Total: $O(dk)$ per step. Every operation is a dot product or a rank-one outer product. No backward pass, no optimizer state, no iteration. Maps directly to INT8 tensor cores. On an FPGA with $k$ parallel dot-product units, the four steps pipeline to $O(d)$ cycles.
| Architecture | Update | Forget mechanism | Rank |
|---|---|---|---|
| Transformer [1] | Append to KV cache | Attention score at query time | Grows; hard eviction when full |
| Linear Attention [4] | $\Omega_t = \Omega_{t-1} + x_tx_t^\top$ | None | Unbounded growth |
| S4 / Mamba [5,6] | $h_t = Ah_{t-1} + Bx_t$ | Eigenvalue decay | Fixed; small eigenvalues persist |
| StreamingLLM [2] | Sliding window | Recency | Fixed window, age-based eviction |
| H2O [3] | KV with scoring | Cumulative attention score | Fixed budget, proxy eviction |
| This | Congruence downdate + rank-1 update | Spectral annihilation by geometric conflict | Exactly $k$, provably |
Staleness without a trigger. The scheme annihilates on arrival of a new input. In sparse-input regimes, old directions age without a signal to evict them. A time-indexed eigenvalue schedule on $\Lambda$, separate from the structural annihilation, would handle this. The right schedule is an open question and interacts nontrivially with the rank budget.
Multi-head coupling. Running $h$ independent rank-$k$ precision matrices in parallel gives $h$ concurrent rotating subspaces. The information-geometric mean on the positive definite cone [9] is the natural merge operation, but its naive $O(d^2)$ cost kills the budget. Getting it to $O(dk)$ is open.
Perturbation stability. If $x_t$ is estimated from a noisy upstream layer, error $\delta$ in $x_t$ propagates through Sherman-Morrison into $w^*$ and into the column space of $\Omega_t$. A bound on $\|w^*(x_t + \delta) - w^*(x_t)\|$ as a function of $\|\delta\|$ and $\varepsilon$ would give the minimum regularization needed. The answer likely depends on the eigenvalue gap in $\Omega_{t-1}$.
Learning the rank. The rank $k$ is fixed here. A trainable version would require backpropagation through the congruence update and through Sherman-Morrison. Both are differentiable with rank-one Jacobians, so the gradient cost is $O(d)$ per step. Whether the loss landscape supports stable SGD is empirical.

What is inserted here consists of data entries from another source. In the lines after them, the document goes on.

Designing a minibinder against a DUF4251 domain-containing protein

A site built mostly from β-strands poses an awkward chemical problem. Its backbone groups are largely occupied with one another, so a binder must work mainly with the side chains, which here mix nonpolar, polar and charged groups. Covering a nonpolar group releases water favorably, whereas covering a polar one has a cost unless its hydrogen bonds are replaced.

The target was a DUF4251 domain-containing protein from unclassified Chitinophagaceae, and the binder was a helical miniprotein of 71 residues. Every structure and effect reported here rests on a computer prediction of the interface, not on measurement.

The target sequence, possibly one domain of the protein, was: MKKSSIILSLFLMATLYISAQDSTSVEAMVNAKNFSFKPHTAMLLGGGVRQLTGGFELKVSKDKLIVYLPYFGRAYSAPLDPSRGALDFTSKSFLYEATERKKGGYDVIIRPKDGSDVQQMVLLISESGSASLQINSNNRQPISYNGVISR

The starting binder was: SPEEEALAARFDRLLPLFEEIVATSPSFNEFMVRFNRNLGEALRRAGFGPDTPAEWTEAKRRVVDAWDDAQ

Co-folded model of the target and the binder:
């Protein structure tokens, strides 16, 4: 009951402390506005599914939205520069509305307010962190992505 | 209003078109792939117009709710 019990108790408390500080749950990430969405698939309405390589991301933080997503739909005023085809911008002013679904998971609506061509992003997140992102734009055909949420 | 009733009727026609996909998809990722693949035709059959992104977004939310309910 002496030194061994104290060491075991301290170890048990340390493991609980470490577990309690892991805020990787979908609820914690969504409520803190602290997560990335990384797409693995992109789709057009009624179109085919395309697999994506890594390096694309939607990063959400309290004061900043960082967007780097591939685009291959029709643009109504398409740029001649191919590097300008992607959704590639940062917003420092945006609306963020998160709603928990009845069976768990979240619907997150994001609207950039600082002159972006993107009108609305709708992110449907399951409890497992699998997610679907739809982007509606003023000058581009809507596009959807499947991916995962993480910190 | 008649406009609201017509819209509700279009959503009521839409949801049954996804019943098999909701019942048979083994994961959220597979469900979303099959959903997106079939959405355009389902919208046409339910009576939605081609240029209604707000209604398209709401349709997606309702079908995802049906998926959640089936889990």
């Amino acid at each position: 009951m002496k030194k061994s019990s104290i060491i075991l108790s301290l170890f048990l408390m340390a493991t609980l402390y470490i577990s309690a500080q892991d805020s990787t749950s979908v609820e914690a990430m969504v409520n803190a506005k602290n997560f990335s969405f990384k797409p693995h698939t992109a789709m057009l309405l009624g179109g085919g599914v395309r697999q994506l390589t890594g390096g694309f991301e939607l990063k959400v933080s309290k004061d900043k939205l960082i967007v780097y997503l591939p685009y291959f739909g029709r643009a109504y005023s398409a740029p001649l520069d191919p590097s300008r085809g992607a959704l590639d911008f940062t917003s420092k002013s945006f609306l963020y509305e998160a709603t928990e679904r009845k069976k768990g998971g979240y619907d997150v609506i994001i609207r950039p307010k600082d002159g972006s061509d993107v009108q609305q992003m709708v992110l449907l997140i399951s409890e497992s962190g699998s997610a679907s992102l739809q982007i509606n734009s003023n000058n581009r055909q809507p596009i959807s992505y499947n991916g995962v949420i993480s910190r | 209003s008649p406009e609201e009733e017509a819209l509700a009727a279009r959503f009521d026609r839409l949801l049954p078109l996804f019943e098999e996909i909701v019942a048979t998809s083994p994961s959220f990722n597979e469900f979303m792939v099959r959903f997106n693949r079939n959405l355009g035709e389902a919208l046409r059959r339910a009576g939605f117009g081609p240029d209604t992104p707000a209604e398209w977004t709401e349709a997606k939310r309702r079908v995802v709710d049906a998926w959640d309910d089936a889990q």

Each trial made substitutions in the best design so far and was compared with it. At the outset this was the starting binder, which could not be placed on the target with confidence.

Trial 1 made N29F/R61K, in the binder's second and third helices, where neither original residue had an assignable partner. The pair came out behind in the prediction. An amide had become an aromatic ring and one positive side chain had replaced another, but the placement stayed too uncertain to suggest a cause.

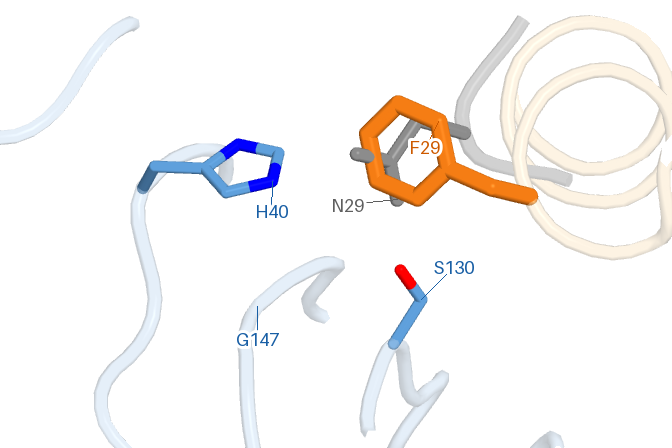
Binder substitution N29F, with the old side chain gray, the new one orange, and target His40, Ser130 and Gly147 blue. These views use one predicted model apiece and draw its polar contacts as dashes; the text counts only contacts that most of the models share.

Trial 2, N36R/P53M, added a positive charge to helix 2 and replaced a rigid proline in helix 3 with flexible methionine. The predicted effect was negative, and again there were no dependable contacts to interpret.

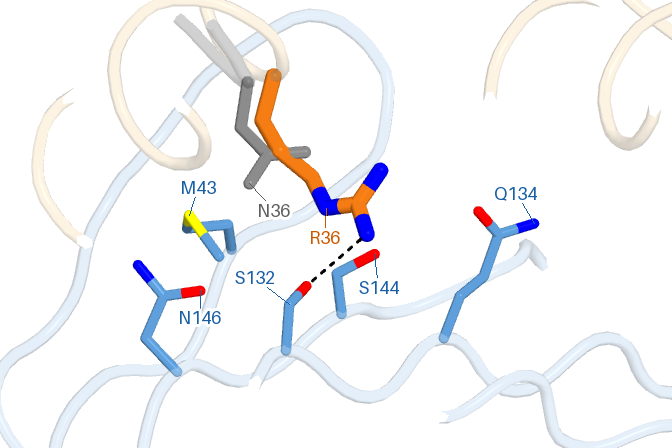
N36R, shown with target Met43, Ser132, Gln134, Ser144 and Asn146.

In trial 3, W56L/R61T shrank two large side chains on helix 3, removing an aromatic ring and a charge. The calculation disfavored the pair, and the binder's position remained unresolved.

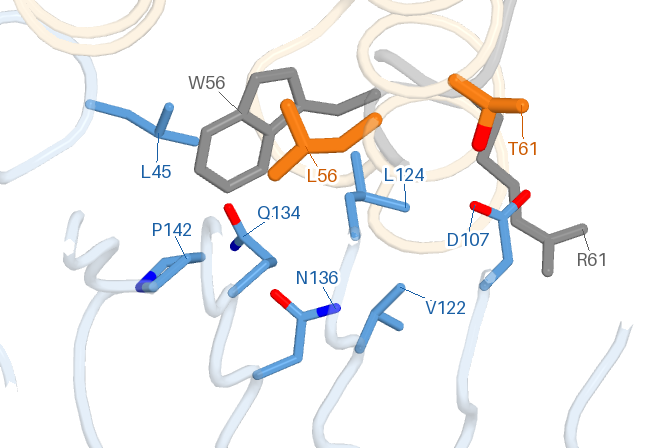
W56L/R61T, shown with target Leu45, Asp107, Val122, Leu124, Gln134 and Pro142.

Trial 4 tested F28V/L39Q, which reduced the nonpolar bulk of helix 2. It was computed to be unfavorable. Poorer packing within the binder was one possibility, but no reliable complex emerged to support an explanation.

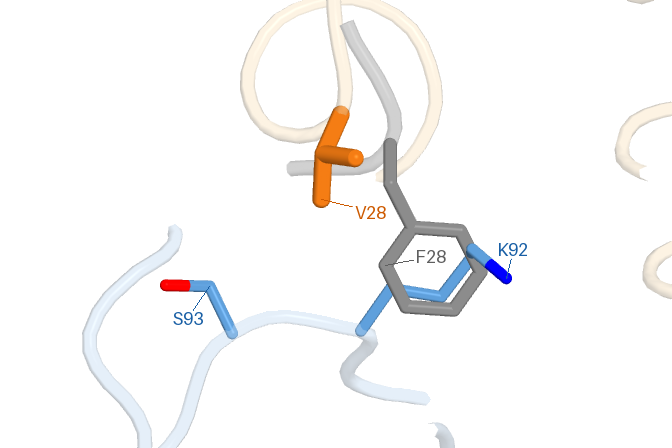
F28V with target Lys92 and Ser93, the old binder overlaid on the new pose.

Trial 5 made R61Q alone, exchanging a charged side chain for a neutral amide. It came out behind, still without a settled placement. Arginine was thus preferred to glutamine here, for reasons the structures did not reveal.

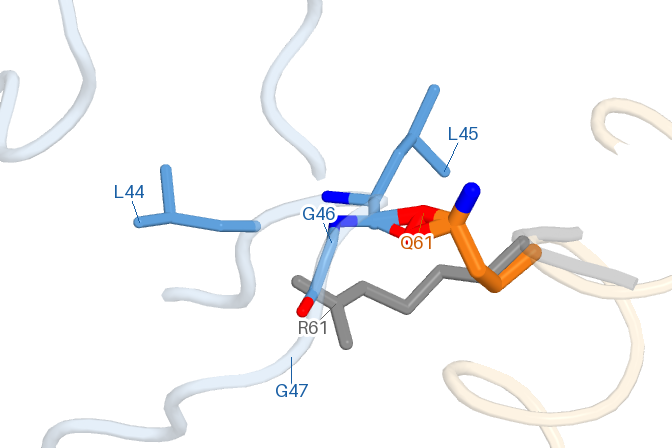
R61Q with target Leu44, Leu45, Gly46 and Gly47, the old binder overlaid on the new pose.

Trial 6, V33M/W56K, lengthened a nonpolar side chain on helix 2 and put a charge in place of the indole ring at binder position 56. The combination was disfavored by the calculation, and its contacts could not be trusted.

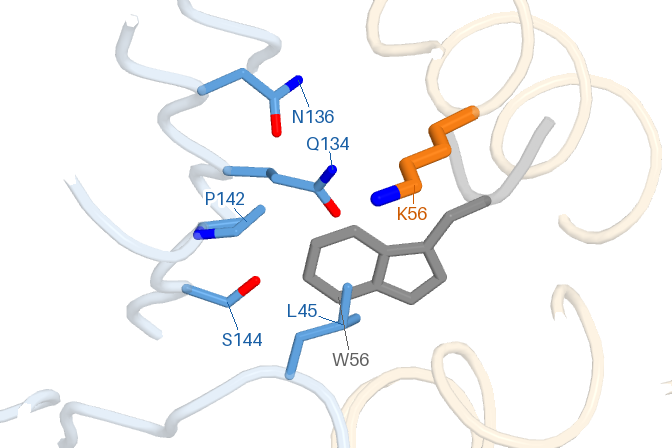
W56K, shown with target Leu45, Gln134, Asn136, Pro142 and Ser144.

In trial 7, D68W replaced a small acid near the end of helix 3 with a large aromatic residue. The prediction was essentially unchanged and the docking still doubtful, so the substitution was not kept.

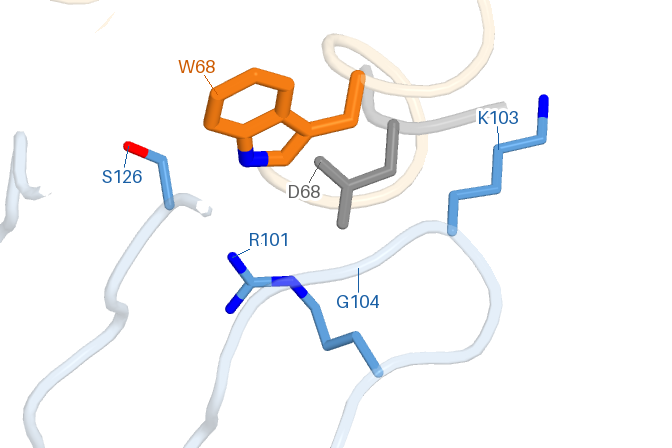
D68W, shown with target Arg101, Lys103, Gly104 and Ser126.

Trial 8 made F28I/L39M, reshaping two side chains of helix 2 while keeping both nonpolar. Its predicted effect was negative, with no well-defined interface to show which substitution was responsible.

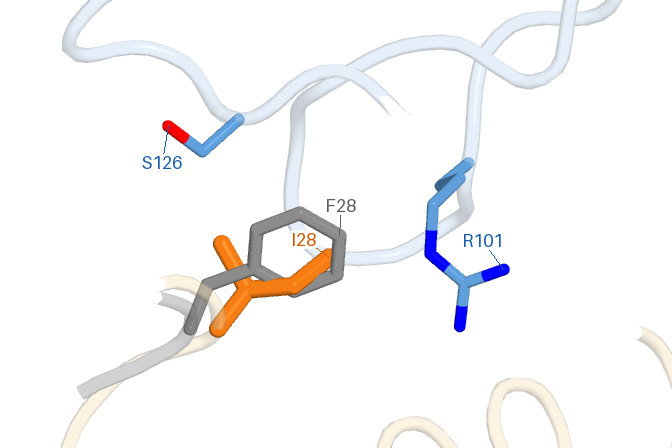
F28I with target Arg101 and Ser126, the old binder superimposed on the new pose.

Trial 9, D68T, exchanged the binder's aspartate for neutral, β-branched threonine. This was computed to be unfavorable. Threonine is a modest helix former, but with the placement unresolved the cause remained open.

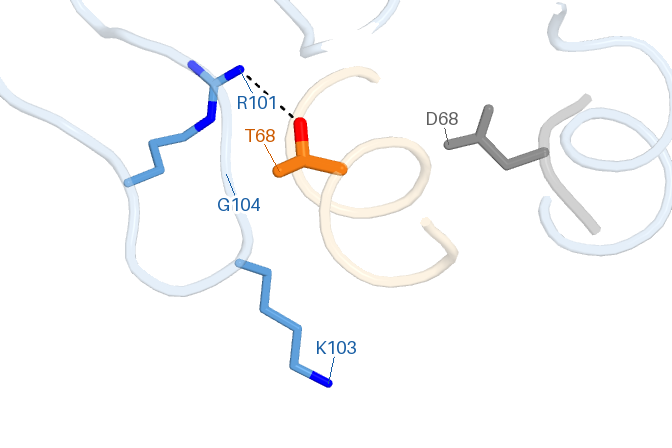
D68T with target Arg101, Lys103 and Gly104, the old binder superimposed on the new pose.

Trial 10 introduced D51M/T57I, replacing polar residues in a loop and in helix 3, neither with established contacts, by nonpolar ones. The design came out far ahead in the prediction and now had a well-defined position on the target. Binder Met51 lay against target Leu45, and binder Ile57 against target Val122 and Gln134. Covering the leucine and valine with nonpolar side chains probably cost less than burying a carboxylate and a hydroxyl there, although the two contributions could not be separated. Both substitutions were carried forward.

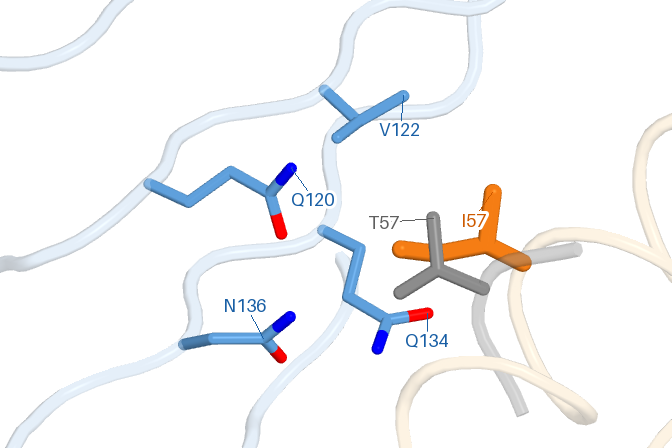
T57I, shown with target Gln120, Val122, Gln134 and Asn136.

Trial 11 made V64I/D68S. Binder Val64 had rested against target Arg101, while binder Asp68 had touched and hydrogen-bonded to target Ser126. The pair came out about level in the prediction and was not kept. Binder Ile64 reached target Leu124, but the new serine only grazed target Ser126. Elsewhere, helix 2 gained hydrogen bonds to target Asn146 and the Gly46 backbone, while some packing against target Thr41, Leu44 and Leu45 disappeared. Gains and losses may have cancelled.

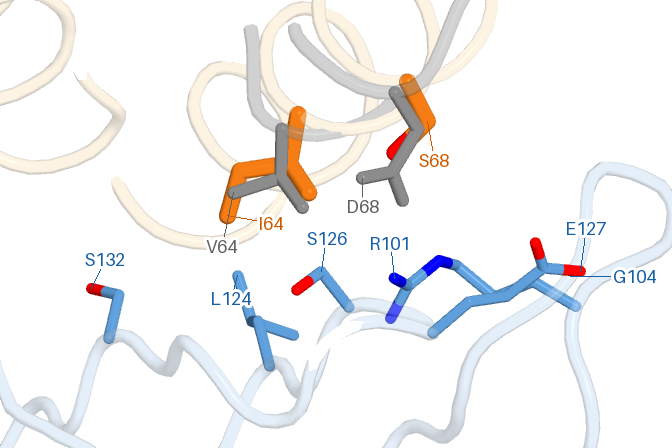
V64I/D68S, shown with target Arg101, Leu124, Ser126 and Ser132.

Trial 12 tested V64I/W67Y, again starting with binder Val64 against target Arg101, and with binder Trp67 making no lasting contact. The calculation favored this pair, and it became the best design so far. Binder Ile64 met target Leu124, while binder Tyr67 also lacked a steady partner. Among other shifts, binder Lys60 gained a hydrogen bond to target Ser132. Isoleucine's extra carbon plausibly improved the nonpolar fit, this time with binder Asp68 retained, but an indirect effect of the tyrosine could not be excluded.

The core claim is narrow. When a bounded-memory system receives a new input and the budget is full, the right direction to remove is the one most geometrically conflicted with the new signal. That direction is computable in $O(d)$ via Sherman-Morrison on the dominant eigenvector of a rank-one matrix pencil. The update maintains rank exactly $k$, guarantees spectral erasure of the removed direction, and costs $O(dk)$ per step with no iterative components.
Decay is an approximation of forgetting. This achieves it. The cost is the same order. There is no reason to approximate.